Type validator. Type casts the value or node to a Nest parameter, that can be either a value or a NestRandomDistribution.

bsb_nest.exceptions module

exception bsb_nest.exceptions.KernelWarning

Bases: Warning

exception bsb_nest.exceptions.NestConnectError

Bases: NestError

exception bsb_nest.exceptions.NestError

Bases: Exception

exception bsb_nest.exceptions.NestKernelError

Bases: NestError

exception bsb_nest.exceptions.NestModelError

Bases: NestError

exception bsb_nest.exceptions.NestModuleError

Bases: NestKernelError

bsb_nest.simulation module

class bsb_nest.simulation.NestSimulation(*args, _parent=None, _key=None, **kwargs)

Bases: Simulation

Interface between the scaffold model and the NEST simulator.

cell_models: cfgdict[NestCell]

Dictionary of cell models in the simulation.

connection_models: cfgdict[NestConnection]

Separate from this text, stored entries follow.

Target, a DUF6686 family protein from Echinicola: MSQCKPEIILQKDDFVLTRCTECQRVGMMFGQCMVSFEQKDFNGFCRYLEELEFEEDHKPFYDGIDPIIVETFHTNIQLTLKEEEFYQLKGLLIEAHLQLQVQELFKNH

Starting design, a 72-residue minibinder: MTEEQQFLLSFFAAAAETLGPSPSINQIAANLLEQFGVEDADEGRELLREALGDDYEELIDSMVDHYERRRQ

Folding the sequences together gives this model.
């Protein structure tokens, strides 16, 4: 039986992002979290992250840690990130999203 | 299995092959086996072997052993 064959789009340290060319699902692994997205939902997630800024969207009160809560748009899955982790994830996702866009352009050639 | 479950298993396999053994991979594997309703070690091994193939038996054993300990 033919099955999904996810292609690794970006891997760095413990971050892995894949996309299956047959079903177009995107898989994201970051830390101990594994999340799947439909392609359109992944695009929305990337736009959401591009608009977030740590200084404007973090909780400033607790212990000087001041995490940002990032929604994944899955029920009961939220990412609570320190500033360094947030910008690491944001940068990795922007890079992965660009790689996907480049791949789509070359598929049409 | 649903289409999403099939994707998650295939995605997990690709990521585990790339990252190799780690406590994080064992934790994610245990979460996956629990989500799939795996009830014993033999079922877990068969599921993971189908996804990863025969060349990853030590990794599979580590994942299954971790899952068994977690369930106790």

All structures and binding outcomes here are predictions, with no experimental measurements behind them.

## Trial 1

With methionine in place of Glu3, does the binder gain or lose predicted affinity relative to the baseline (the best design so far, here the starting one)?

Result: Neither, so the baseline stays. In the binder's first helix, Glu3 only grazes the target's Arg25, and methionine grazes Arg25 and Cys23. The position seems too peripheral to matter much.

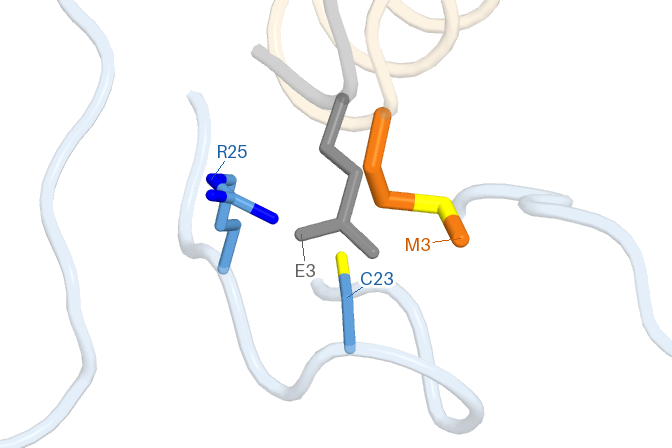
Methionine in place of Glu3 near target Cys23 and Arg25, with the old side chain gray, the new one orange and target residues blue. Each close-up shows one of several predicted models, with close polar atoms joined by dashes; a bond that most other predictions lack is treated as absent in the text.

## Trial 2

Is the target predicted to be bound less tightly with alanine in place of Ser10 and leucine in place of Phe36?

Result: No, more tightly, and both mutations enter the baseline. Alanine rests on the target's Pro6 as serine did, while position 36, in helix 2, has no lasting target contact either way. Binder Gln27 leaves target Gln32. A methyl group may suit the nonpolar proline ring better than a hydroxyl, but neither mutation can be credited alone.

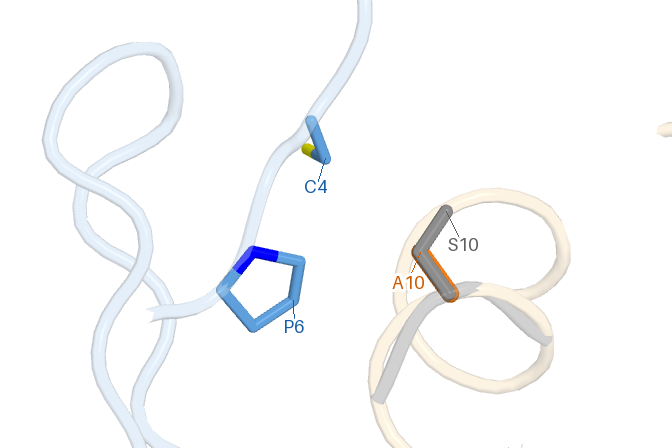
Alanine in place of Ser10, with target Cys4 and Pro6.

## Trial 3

Dictionary of connection models in the simulation.

devices: cfgdict[NestDevice]

Dictionary of devices in the simulation.

get_node_name()
modules

List of NEST modules to load at the beginning of the simulation

resolution

Simulation time step size in milliseconds

seed

Random seed for the simulations

threads

Number of threads to use during simulation

verbosity

NEST verbosity level

Module contents

NEST simulation adapter for the BSB framework.